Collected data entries
'''

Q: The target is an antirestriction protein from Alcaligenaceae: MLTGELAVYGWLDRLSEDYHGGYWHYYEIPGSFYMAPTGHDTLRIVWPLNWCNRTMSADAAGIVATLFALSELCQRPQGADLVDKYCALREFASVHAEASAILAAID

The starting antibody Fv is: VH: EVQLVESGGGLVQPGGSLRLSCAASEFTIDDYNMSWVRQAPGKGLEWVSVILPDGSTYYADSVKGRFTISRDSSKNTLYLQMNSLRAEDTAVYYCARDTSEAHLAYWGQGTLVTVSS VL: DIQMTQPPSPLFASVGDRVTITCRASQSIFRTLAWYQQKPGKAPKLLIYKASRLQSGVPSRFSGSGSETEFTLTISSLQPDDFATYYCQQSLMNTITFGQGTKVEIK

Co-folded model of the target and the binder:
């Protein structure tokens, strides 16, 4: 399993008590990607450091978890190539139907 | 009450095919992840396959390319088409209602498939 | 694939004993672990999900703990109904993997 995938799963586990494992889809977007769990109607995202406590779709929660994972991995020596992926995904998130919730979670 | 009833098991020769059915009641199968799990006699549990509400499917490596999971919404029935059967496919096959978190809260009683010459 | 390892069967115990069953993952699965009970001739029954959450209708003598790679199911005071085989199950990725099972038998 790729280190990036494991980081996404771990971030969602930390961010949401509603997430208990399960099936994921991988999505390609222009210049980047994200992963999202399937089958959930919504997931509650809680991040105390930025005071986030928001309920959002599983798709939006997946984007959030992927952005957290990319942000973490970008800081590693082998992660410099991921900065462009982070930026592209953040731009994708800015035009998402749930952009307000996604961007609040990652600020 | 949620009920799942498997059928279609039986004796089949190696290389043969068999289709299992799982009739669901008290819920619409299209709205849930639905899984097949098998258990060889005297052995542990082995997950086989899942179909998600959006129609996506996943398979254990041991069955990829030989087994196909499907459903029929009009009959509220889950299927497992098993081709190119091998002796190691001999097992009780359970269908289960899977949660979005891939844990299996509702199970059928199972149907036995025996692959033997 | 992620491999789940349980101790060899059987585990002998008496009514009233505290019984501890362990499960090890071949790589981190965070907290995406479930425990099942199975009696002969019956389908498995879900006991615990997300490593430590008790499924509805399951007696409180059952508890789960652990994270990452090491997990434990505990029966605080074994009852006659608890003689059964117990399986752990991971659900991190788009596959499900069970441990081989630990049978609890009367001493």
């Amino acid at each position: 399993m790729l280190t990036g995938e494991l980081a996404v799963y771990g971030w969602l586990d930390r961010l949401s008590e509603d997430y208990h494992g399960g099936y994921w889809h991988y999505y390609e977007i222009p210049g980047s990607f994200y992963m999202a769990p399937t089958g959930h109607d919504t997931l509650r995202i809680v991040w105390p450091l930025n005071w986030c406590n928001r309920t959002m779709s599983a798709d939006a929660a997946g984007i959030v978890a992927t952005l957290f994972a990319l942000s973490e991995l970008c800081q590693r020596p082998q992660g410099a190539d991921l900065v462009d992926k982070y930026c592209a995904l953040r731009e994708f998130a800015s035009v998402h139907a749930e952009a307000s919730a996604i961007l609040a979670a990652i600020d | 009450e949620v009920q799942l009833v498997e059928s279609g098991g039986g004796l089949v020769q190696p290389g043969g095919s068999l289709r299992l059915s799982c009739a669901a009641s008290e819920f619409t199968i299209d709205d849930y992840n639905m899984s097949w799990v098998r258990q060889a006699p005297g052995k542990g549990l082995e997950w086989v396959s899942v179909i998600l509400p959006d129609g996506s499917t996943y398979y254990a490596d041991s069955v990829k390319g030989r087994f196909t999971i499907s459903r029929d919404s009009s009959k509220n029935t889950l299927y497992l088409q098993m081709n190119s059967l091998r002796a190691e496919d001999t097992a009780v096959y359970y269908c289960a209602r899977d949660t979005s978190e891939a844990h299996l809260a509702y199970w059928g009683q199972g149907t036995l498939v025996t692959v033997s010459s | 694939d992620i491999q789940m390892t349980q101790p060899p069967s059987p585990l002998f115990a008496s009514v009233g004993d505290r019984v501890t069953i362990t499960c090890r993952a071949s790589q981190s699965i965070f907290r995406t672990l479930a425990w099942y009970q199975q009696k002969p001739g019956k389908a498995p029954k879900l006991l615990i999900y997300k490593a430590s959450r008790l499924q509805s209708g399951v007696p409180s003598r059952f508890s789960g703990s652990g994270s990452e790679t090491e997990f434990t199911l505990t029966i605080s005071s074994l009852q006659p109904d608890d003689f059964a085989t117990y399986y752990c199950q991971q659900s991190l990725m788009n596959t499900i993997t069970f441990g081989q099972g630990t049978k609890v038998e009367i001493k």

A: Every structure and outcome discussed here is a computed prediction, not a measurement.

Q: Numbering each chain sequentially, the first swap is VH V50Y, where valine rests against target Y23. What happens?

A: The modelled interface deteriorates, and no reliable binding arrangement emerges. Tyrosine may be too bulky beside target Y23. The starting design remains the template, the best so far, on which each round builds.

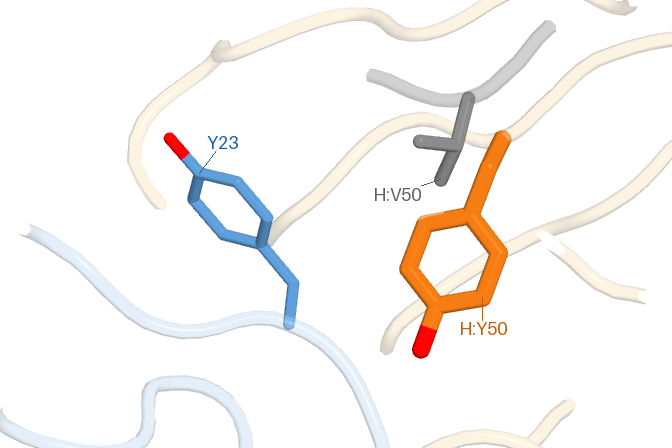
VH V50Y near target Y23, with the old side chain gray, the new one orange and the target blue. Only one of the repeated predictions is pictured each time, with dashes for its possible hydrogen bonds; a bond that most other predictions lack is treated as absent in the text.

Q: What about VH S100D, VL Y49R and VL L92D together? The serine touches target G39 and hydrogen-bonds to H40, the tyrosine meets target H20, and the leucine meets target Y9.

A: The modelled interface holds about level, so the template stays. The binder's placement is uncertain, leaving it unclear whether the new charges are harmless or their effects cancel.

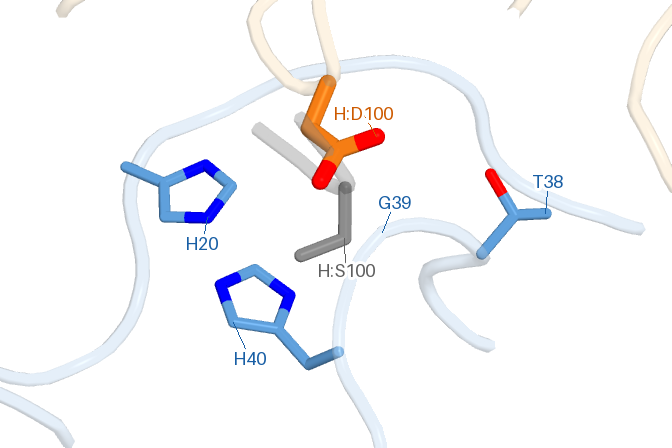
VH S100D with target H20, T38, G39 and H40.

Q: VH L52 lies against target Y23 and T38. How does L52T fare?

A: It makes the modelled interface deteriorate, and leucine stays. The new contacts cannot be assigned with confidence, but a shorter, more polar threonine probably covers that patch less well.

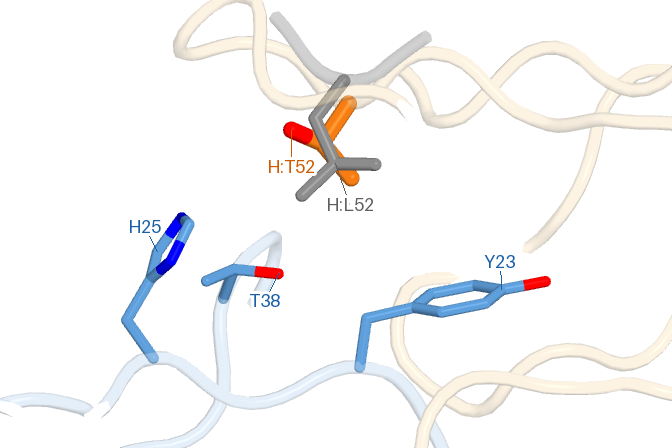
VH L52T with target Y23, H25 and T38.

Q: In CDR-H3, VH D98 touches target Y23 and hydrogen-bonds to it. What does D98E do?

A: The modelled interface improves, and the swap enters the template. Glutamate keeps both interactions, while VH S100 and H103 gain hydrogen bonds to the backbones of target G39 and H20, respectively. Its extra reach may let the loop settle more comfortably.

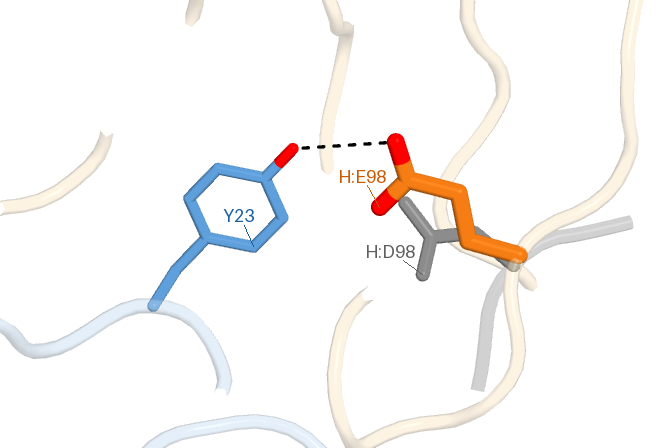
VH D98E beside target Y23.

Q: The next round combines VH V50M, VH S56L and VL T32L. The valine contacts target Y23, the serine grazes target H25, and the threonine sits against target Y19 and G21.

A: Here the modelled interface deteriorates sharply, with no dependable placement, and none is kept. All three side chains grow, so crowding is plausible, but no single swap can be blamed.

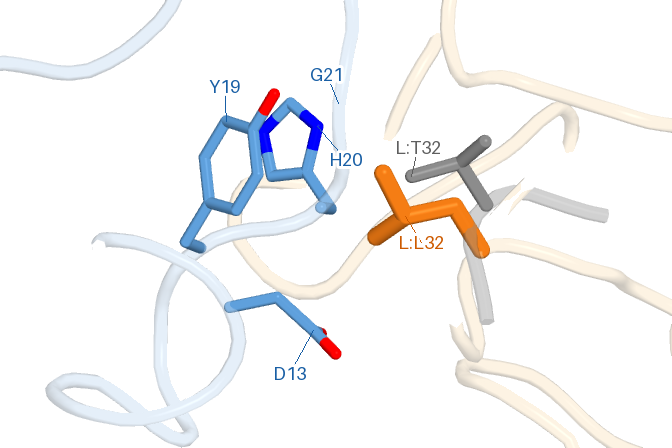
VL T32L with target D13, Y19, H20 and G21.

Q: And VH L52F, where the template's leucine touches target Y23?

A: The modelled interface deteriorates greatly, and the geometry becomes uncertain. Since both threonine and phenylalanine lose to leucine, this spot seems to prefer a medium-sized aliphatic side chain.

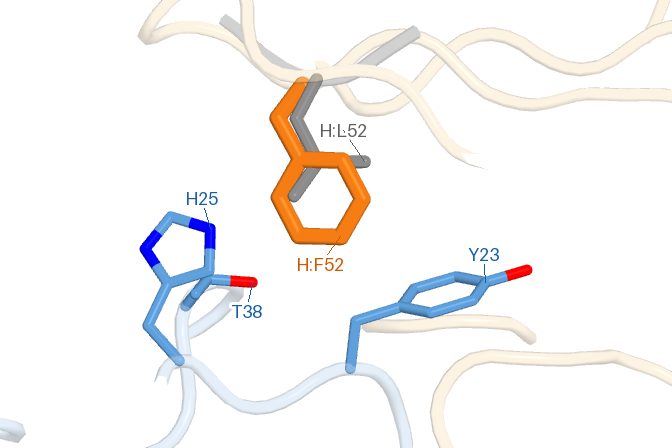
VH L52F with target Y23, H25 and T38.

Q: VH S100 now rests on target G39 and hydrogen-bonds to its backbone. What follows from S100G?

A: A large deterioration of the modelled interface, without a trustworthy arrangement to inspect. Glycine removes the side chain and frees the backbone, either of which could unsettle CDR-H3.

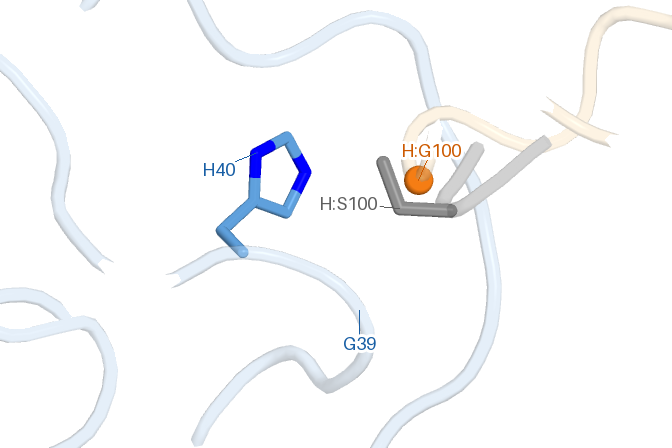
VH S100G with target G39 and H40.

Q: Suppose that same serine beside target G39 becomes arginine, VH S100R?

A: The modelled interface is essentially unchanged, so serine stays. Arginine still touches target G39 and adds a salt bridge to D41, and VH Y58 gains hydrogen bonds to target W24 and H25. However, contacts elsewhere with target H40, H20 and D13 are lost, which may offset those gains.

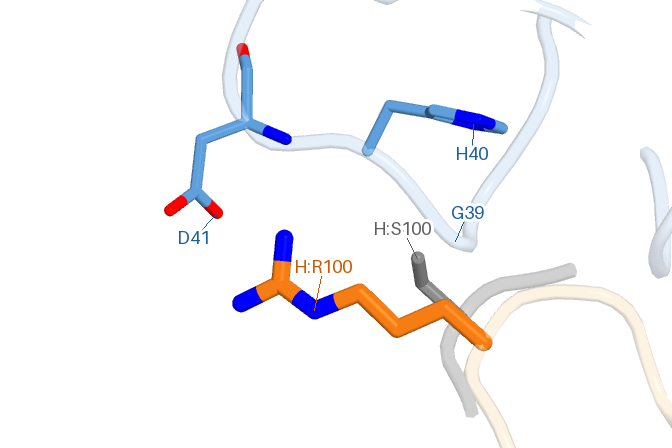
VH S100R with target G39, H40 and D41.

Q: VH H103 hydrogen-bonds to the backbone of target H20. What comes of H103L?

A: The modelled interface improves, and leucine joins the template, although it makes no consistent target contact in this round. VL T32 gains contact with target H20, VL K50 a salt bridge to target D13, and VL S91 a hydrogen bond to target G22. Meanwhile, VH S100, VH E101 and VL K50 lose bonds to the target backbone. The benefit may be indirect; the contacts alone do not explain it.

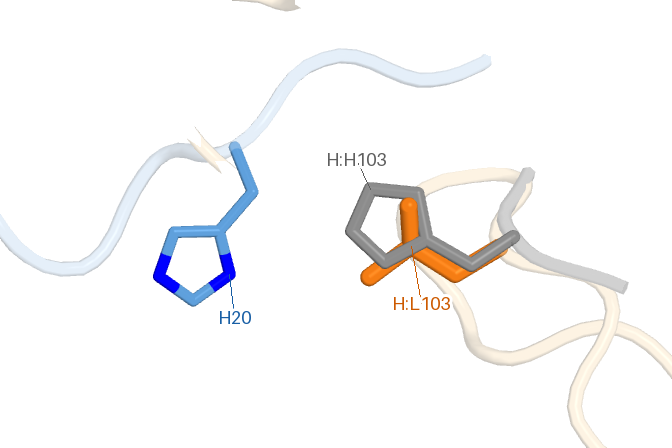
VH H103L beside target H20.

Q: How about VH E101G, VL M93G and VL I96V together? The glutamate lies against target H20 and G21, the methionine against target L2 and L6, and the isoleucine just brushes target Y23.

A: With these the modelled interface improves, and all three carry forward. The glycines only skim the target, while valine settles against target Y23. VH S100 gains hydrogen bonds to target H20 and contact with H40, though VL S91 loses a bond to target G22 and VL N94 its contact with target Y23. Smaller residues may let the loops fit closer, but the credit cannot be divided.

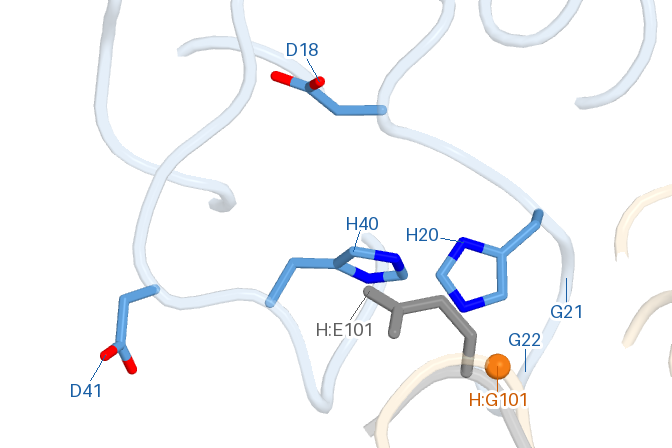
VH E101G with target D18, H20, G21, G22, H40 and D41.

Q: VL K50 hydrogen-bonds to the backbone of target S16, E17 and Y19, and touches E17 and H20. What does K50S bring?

'''
'''

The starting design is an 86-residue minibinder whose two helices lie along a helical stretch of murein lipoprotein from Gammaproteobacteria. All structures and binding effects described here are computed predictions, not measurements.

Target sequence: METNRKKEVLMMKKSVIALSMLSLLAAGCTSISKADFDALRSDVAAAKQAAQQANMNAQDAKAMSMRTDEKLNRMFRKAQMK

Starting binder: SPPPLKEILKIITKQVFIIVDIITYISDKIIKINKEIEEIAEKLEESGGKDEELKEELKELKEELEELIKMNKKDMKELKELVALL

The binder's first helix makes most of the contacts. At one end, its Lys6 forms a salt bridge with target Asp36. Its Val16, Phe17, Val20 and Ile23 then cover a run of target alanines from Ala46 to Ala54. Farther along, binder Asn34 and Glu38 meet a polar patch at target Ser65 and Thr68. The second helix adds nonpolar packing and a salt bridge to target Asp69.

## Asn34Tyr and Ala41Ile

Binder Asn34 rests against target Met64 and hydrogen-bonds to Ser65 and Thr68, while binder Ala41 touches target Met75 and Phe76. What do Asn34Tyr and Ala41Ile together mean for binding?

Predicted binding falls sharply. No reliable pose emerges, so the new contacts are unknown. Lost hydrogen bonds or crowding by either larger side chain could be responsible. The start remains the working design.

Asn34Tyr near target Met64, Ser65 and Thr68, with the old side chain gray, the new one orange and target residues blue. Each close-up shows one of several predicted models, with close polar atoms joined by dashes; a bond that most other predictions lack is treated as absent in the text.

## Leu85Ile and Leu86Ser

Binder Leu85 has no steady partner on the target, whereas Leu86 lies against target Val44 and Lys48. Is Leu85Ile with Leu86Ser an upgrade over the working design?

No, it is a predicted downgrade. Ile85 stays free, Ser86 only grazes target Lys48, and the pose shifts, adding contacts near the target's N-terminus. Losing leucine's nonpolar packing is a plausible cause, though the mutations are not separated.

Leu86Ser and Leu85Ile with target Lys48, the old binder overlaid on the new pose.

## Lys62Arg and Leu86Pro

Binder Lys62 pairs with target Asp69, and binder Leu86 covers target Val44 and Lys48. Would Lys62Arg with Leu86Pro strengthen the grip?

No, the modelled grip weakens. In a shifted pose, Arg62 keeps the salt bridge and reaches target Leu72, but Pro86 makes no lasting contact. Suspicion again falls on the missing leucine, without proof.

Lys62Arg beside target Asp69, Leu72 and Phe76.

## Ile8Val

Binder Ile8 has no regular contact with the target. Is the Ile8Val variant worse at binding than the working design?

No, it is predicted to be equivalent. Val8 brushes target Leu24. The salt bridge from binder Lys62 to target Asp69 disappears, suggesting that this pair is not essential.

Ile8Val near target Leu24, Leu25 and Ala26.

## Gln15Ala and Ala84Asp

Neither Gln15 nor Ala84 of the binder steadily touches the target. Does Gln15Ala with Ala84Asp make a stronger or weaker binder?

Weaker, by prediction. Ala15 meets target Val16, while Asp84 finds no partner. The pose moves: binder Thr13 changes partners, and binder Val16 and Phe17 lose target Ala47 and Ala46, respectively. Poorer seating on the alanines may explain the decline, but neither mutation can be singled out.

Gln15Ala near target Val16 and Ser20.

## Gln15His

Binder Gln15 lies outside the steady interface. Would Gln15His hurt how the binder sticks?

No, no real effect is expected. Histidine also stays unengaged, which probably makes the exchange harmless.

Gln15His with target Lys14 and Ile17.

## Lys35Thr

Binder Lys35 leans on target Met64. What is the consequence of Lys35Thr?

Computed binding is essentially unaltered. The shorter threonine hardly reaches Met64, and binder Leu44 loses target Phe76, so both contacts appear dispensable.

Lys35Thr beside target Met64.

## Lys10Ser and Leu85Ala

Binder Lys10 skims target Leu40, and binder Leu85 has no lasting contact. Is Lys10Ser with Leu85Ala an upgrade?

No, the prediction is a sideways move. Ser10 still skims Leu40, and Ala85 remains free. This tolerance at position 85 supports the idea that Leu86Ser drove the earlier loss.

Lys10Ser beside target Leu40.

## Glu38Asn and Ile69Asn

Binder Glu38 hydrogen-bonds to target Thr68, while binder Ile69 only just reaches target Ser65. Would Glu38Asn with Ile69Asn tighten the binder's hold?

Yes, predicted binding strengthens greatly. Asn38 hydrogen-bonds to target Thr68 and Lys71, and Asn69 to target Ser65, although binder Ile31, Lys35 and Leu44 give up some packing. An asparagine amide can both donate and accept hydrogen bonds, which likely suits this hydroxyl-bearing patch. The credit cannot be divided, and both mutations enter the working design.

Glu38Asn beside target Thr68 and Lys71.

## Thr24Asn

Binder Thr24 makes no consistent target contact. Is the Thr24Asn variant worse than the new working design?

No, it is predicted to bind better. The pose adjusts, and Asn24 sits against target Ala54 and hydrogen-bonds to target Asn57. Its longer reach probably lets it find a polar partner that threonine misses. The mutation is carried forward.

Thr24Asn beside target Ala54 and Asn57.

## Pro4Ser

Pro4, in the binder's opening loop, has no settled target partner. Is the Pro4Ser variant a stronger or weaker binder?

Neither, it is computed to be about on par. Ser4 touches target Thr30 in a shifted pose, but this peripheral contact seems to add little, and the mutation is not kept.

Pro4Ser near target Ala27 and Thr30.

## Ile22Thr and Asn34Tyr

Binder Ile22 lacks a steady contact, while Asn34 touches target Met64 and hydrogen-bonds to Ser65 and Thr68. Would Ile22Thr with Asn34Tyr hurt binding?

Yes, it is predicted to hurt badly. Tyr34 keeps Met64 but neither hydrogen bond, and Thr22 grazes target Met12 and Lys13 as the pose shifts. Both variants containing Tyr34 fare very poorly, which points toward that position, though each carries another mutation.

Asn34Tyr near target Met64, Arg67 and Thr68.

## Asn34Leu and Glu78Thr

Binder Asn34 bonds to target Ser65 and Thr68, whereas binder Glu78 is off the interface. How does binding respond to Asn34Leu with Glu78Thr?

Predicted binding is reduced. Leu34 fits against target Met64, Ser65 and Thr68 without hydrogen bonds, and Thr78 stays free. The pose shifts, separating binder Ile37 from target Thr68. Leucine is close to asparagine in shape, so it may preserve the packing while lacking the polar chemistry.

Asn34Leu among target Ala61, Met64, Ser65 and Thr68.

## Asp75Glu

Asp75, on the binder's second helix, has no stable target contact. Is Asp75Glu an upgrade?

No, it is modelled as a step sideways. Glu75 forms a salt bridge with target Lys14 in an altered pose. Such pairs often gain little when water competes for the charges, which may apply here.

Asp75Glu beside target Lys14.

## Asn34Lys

'''

## Exercise
Say how many lines of the entries above include the word "brushes", giving the number alone.

## Response area
2